Creighton (located in Omaha, Nebraska) fielded a football team from 1900-42, playing from 1922-27 as members of the North Central Conference and from 1928-42 as members of the Missouri Valley Conference. It won the NCC in 1925 and 1927 and the MVC in 1936. Both football and basketball were suspended for World War II with only basketball making a return. Princeton – which played in the first-ever college football game vs. Rutgers in 1869 – is an FCS Ivy League program with 28 claimed national championships. Though the NCAA only recognizes 15 of the Tigers’ titles that number includes 11 of the 28 championships awarded before 1897.

(2) TEXAS vs. (3) XAVIER

Football meetings: Zero

Xavier was represented on the gridiron from 1900-43 and again from 1946-73 but in all those years never crossed paths with the Longhorns.
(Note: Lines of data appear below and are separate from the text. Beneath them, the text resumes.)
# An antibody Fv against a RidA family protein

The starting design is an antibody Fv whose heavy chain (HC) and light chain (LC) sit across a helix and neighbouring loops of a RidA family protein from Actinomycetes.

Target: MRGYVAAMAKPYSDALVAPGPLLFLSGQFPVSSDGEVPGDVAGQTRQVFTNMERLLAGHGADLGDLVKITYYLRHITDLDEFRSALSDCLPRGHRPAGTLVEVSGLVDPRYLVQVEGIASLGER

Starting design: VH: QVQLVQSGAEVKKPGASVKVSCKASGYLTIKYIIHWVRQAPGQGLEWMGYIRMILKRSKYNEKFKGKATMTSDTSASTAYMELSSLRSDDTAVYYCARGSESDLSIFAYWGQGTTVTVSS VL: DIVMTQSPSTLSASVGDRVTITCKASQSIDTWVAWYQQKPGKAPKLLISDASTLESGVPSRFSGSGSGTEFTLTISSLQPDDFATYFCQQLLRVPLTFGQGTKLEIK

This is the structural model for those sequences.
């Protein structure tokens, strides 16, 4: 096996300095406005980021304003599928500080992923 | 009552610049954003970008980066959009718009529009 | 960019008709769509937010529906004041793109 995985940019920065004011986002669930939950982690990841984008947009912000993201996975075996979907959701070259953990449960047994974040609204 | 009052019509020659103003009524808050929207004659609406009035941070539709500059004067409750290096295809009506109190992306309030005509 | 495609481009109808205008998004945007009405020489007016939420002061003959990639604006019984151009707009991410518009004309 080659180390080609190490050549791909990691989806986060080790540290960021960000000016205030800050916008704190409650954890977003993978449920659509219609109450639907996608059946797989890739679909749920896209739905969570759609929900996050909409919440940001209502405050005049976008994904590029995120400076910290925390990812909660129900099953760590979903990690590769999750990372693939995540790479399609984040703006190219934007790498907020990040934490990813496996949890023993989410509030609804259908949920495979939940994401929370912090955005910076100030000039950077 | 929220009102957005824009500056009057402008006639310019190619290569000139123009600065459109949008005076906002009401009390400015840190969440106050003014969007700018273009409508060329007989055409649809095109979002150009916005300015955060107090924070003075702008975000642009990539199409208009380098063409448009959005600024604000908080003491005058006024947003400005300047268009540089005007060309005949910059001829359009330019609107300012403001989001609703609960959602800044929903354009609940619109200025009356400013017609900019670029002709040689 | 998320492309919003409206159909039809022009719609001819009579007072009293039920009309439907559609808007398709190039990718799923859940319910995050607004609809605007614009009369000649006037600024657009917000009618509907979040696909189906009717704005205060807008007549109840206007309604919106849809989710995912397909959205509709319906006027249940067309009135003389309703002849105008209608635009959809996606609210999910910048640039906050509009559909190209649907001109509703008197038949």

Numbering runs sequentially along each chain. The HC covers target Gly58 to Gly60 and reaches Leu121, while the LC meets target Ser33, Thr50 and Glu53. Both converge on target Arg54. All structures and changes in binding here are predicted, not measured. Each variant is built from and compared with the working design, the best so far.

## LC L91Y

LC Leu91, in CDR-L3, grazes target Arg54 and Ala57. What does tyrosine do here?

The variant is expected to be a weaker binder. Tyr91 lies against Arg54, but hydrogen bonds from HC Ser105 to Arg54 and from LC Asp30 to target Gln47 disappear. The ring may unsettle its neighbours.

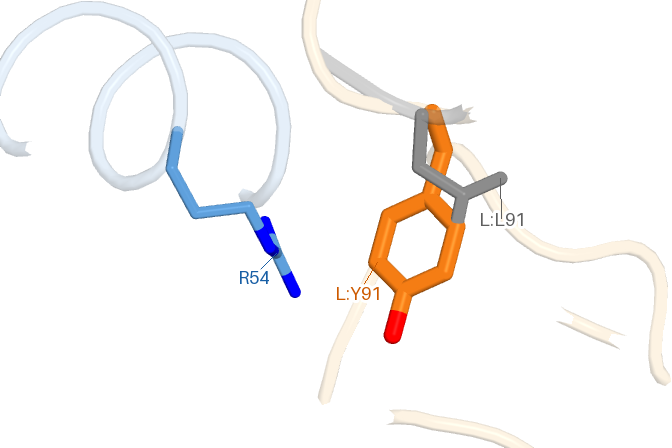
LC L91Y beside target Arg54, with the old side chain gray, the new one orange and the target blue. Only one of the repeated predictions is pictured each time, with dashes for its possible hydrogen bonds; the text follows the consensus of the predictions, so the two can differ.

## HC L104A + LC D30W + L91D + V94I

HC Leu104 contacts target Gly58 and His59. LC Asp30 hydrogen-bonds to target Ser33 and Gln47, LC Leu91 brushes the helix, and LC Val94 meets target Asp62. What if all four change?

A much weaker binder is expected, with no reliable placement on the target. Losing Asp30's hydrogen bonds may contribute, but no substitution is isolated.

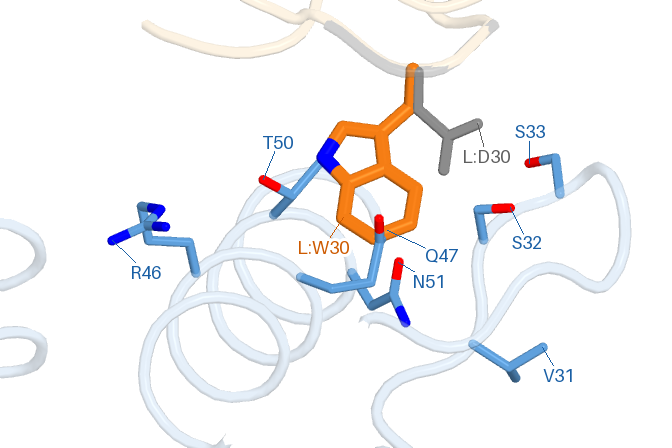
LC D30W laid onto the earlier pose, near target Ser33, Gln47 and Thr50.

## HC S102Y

The Musketeers went 18-2 from 1949-50 (just 24 years before dropping football) with the only losses coming vs. Kentucky in ’49 and at Cincinnati the next season. The 1949 squad capped off its campaign with a 33-21 win over Arizona State in the Salad Bowl, a post-season game played annually from 1948-55 in Phoenix, Arizona.

Historical data courtesy of Sports Reference/College Football.

Comments (5)

I’m really surprised that Arkansas has never faced Notre Dame in football. I could easily see future scheduled non-conference games of UConn at Arkansas, FAU at Tennessee and San Diego State at Alabama – especially if the SEC teams happen to lose next weekend and want some kind of revenge.
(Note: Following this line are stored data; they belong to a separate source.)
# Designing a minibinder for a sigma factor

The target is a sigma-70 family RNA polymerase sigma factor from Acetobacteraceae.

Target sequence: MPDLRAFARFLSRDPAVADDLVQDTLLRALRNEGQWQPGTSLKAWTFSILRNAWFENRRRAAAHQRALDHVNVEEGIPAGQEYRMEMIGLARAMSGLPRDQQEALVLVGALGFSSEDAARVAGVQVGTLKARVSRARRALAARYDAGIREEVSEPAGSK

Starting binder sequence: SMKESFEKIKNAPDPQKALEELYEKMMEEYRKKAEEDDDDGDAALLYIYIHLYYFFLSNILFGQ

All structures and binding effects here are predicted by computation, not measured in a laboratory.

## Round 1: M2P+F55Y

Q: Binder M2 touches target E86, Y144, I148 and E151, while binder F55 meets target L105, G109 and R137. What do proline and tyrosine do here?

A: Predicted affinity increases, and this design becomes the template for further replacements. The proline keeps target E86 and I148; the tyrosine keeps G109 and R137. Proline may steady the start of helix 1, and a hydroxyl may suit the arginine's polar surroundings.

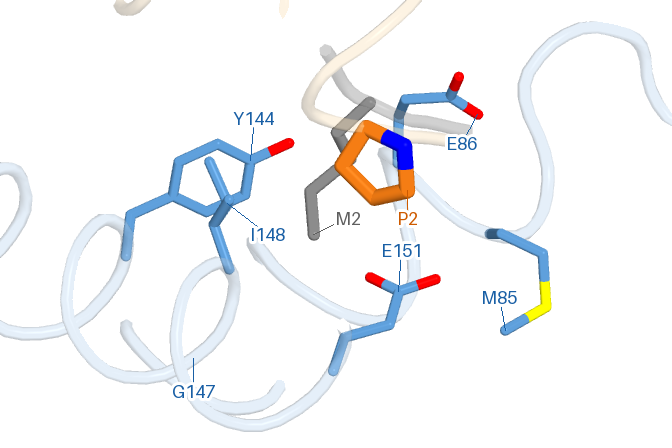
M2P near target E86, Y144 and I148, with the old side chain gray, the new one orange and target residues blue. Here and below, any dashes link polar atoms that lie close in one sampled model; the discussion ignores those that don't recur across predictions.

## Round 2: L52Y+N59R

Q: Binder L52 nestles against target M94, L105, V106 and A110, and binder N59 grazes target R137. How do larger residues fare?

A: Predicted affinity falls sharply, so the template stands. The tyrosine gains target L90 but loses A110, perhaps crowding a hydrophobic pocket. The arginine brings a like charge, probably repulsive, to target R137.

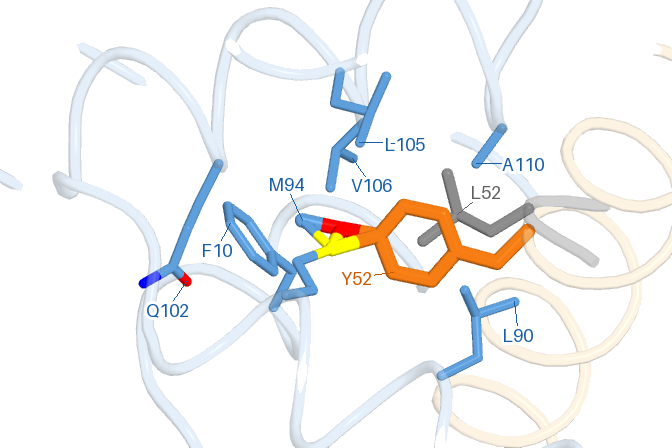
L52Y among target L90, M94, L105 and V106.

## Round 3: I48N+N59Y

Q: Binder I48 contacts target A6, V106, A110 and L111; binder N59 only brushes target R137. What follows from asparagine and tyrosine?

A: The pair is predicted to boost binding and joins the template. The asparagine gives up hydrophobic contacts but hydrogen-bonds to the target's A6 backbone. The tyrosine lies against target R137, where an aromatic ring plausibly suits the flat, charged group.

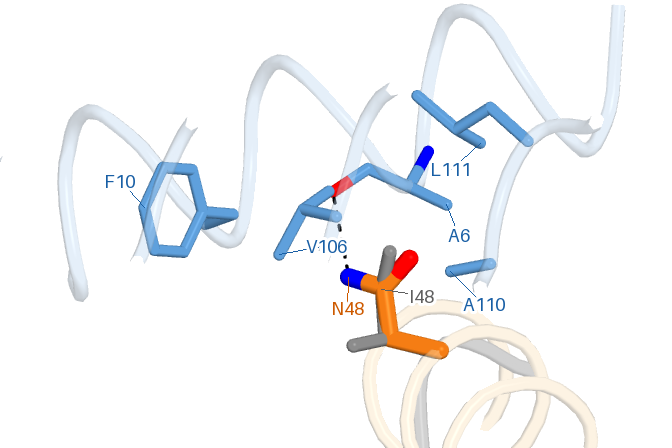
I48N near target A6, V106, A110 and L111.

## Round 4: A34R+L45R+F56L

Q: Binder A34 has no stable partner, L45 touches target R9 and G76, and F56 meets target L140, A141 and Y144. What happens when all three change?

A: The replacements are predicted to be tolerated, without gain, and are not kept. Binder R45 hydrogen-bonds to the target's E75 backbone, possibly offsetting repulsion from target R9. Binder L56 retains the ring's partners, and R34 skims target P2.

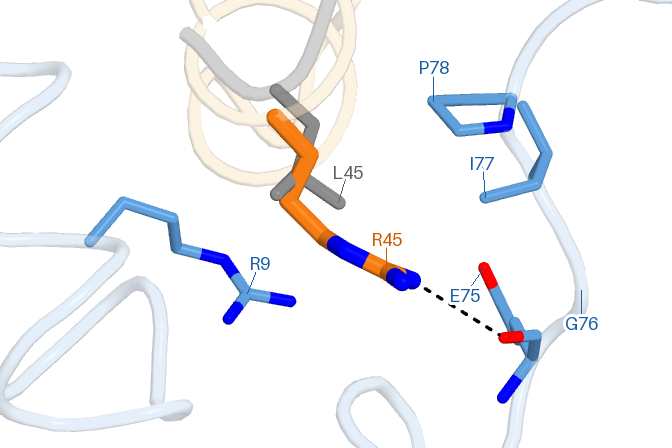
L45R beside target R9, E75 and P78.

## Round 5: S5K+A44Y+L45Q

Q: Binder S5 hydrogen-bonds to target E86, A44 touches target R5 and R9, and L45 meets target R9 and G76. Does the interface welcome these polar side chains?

Arkansas would have played ND in 2020, but Covid. I’ve deemed it the Lou Holtz Bowl for the series.

ND @ Arkansas in 2025

Arkansas @ ND in 2028 (2020 replacement)

In 1971 Marshall beat Xavier 15-13 for their first win after the 1970 team was decimated in a plane crash.

You would also think that Kansas State and Michigan State would have bumped into each other at least a few times since 1958. Big Ten and Big 8, back when Big 8 teams needed 5 NC games to complete their schedules.

I am a Connecticut fan (I hate UConn moniker) and when I say that, I include football. I think they can make as an independent in football. I didn’t think that when they did so, but the Big East brand means a lot to the fans, alumni. The women’s team has—in a way–come back to down to earth because The American conference just didn’t “suit.” Love that they’re back in the Big East.

I like how they schedule in football. They play teams that they believe are 50/50 games. Better to play Duke at home, then Alabama away (they are going to Knoxville this year, but they also scheduled Sacred Heart).

You’re seeing the basketball team get its mojo back after treading water in the American. I like the American, but it wasn’t good for Connecticut athletics.

This was a nice piece! Great website!